The news that The Sun newspaper has finally abandoned its farcical Page 3 has been met with much celebration – and rightly so.
Speculation broke out late last night that Rupert Murdoch's media empire was finally killing off of its archaic feature, an inconceivable 45 years after its inception. According to the Times, Friday's edition was the last to print a topless woman – though the Sun is yet to release an official statement on the matter. An evasive tweet from head of PR Dylan Sharpe yesterday simply said: "Page 3 will be in @TheSunNewspaper tomorrow in the same place it's always been – between page 2 and page 4."
Unlike the usual bare offering, Monday's Page 3 featured model Rosie Huntington-Whiteley at least slightly covered up in lingerie, while today's paraded a pair of soap actresses in bikinis. Despite the Sun's attempts to dodge questioning, it seems that topless models – a source of great contention for many – may indeed have been relegated to the history books.
It's an incredible victory for the No More Page 3 campaign. A spokeswoman said it could be "a huge step for challenging media sexism" and online activists have been quick to celebrate the feature's demise.

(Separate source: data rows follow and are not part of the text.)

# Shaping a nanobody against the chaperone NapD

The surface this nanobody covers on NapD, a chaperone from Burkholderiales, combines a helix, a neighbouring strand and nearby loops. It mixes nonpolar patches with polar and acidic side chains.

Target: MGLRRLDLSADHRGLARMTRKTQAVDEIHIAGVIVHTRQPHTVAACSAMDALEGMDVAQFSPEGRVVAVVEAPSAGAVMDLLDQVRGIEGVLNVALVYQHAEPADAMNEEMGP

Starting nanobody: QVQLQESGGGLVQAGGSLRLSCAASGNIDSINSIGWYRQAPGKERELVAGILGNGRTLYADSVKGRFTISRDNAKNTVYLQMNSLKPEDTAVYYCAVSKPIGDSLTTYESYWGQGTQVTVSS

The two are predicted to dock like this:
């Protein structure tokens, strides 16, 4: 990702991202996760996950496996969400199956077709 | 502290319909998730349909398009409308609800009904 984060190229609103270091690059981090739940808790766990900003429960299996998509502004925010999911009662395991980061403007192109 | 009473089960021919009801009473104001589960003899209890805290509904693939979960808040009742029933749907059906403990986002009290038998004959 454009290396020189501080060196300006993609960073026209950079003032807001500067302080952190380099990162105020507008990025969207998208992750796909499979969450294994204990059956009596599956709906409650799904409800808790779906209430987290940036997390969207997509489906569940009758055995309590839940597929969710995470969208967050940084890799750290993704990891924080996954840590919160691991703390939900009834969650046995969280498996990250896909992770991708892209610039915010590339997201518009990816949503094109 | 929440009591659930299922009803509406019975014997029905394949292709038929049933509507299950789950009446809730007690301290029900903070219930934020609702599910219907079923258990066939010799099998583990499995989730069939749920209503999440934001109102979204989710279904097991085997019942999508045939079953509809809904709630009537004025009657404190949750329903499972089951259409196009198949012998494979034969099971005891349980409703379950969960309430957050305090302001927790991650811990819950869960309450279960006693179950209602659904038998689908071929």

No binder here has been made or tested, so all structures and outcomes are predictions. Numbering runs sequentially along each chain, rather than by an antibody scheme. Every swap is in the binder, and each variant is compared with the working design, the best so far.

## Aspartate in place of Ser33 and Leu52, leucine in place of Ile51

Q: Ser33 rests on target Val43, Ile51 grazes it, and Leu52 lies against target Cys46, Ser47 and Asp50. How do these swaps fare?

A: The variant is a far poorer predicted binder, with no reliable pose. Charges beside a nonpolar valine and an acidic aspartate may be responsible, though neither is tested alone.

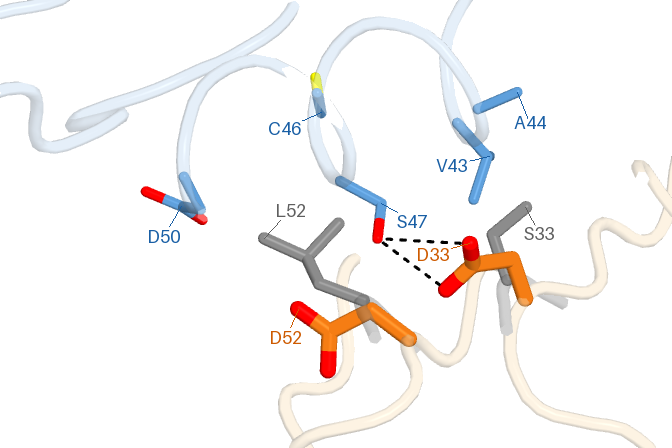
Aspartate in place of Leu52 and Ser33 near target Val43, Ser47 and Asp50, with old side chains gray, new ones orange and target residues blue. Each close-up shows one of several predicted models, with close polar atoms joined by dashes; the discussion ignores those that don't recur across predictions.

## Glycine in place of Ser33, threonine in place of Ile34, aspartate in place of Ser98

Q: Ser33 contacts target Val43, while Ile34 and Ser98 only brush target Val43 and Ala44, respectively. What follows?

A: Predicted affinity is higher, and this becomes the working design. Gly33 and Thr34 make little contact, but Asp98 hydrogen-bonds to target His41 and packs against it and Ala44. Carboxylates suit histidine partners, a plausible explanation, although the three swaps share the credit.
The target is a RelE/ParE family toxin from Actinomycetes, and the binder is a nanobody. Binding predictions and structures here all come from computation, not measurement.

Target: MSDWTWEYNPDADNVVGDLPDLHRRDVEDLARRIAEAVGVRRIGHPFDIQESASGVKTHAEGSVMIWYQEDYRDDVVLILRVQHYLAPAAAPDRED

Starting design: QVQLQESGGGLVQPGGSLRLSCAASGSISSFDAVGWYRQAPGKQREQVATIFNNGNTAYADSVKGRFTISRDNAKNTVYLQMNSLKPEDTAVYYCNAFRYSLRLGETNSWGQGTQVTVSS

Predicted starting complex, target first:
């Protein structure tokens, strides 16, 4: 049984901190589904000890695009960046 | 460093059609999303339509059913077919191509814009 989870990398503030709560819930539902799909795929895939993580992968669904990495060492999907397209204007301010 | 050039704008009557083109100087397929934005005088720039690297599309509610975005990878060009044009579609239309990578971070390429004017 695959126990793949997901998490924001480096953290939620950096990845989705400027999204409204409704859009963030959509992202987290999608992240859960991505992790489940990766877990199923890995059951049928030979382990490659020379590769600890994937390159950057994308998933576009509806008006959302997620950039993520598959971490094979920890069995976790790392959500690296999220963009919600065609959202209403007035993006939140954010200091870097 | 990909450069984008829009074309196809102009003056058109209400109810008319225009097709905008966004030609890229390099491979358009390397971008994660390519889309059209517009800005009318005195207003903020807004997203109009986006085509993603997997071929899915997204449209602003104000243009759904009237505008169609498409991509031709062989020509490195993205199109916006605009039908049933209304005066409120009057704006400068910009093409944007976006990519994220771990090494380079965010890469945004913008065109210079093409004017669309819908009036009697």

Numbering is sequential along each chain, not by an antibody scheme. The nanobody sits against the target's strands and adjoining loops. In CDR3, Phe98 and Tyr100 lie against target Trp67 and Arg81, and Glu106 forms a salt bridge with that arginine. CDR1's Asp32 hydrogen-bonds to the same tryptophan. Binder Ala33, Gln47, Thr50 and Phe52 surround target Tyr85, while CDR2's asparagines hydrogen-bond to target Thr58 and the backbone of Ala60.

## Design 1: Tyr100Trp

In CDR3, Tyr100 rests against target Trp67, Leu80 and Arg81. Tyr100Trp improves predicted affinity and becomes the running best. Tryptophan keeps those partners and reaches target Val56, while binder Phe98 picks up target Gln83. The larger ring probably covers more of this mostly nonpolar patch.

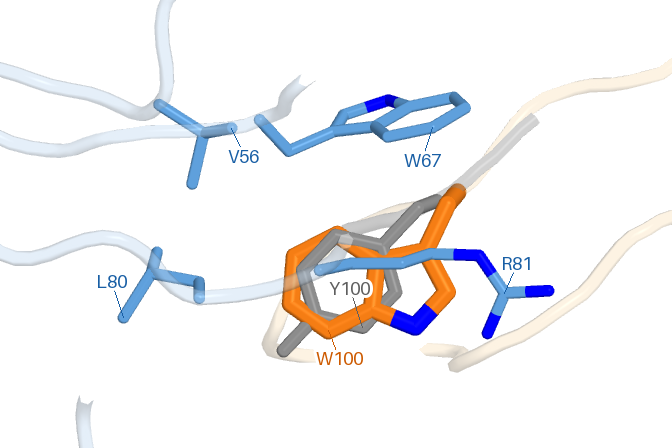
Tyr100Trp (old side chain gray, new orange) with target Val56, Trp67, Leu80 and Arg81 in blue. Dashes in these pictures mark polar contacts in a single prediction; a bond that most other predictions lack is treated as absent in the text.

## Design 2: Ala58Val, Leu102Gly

This step is seen as part of a wider movement to see fair representation of women in the media, and is welcomed as significant progress in the fight for equality. There's also power in knowing that even the Sun might respond to a well-executed and dedicated campaign.
But this is no time to sit down, pat ourselves on the back and reach for a cup of tea. There is still far more to be done.
While Page 3 may no longer appear in print, it remains online. The Page 3 Twitter account tweeted a revealing picture of "flame-haired beauty Lucy" this morning, with a link to its paywalled website. And let's be honest, the updated print version is no less objectifying than its predecessor. Sure, the women might be wearing a bra, but it doesn't exactly scream liberation to me.
As long as women are commodified in the media, we haven't done enough. The issue is not nudity, as such, or an issue with the display of womanhood, but rather the fact that the female body is consistently and relentlessly portrayed as something to be consumed.
The primary problem with Page 3 is that it embodies a deeply ingrained mistreatment of women. It is a concept dreamt up not by the models themselves, but by men and women who recklessly use these women's bodies for commercial gain. It's exploitative, manipulative and troubling to see in a country that claims to be committed to equal opportunity. How this practice has continued in a "family" newspaper for nearly half a century is staggering.
We need people to champion women for their achievements, not their cup-size. Yes, the female body should be celebrated in all shapes and sizes, but that's not what The Sun does, however sweetly their PR team might try to spin it. Women have a right to be portrayed as equally intelligent and capable as men, and sprawling double-page spreads of Nadia from Leeds in a tiny bikini does nothing for the cause. She's worth more than that.
So we still need campaigns like This Girl Can and Ask Her More. We still need men to champion feminism, and women to support one another in believing that our value is greater than that so graciously bestowed upon us by Murdoch. We have an inherent dignity to protect, and the fight is not over just yet.
Carey Lodge is a journalist for Christian Today.